--- Dataset records Enclosed Below ---

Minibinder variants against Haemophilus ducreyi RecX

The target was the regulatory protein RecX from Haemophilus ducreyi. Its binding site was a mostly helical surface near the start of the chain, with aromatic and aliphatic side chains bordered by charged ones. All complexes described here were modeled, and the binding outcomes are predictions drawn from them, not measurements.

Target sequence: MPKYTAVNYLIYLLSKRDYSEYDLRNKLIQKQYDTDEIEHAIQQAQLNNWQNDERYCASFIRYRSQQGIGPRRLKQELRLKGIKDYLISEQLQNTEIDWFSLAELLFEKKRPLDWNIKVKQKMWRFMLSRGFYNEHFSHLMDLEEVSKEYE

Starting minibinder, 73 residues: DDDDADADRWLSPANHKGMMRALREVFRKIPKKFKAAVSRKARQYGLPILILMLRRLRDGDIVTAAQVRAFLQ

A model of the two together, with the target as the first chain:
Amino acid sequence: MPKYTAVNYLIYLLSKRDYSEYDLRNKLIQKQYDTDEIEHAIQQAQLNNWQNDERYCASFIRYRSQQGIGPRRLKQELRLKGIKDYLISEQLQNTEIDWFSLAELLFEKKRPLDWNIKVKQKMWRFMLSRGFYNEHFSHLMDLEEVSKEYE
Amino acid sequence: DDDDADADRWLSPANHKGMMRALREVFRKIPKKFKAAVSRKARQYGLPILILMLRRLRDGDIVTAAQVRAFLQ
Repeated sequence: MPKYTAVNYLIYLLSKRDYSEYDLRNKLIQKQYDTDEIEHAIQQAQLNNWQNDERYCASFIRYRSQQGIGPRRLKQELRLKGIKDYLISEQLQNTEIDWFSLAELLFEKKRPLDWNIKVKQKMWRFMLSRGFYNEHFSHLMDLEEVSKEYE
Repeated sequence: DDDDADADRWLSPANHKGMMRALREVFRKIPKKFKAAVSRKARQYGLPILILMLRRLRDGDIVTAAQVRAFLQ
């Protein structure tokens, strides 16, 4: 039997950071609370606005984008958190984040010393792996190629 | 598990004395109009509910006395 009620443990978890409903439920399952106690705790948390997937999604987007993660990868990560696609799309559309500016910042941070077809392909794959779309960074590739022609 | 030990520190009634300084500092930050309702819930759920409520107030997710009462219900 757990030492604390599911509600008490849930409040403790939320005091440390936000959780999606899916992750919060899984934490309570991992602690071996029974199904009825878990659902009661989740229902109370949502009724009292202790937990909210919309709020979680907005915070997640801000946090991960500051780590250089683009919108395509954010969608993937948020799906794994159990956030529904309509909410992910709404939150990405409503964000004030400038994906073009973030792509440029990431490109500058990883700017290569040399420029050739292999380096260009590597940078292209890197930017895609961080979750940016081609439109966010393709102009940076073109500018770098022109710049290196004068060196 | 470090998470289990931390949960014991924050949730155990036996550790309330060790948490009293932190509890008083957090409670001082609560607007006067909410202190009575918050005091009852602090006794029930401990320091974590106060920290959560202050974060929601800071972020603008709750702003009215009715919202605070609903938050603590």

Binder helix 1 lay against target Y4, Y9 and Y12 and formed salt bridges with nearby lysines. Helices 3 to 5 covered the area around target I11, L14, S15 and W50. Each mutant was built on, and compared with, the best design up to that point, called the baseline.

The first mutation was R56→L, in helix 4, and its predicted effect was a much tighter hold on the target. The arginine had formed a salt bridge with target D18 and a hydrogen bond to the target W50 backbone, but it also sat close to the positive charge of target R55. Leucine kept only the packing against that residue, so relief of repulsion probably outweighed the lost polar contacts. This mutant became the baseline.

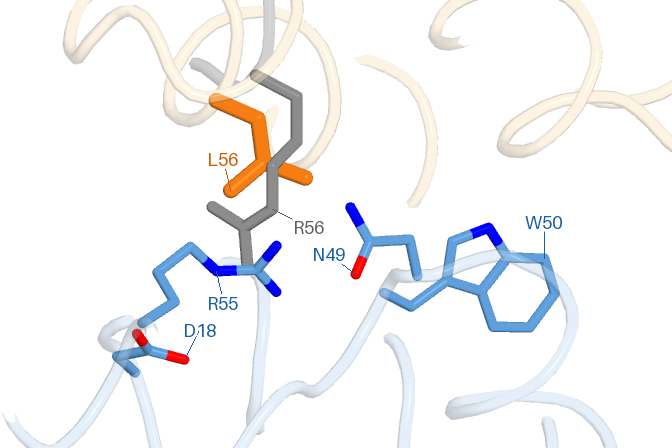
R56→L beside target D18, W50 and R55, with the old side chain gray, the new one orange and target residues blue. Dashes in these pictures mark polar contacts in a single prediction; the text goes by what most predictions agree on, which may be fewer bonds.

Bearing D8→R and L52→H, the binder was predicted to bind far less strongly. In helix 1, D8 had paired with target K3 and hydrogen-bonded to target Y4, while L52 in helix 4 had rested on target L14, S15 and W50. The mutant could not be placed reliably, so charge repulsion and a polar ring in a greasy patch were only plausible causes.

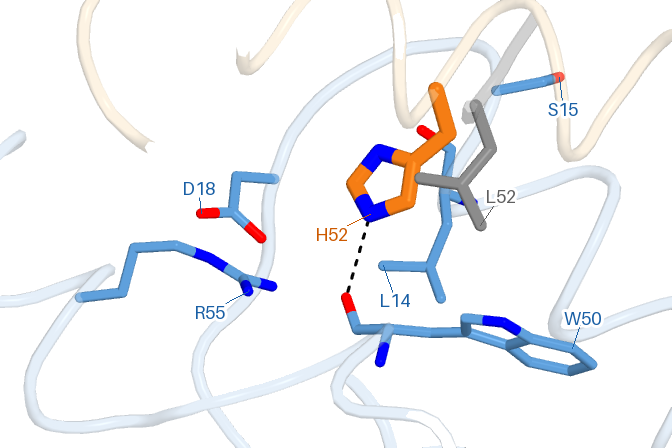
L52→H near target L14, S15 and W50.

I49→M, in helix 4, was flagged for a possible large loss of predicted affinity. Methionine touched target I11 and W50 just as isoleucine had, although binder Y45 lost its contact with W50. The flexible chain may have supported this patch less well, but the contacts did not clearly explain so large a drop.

--- End of Enclosed Dataset records ---

(Task prompt) Among the records above, find each line holding the string "first" and pull it out.

(Result of the exercise)
A model of the two together, with the target as the first chain:
The first mutation was R56→L, in helix 4, and its predicted effect was a much tighter hold on the target. The arginine had formed a salt bridge with target D18 and a hydrogen bond to the target W50 backbone, but it also sat close to the positive charge of target R55. Leucine kept only the packing against that residue, so relief of repulsion probably outweighed the lost polar contacts. This mutant became the baseline.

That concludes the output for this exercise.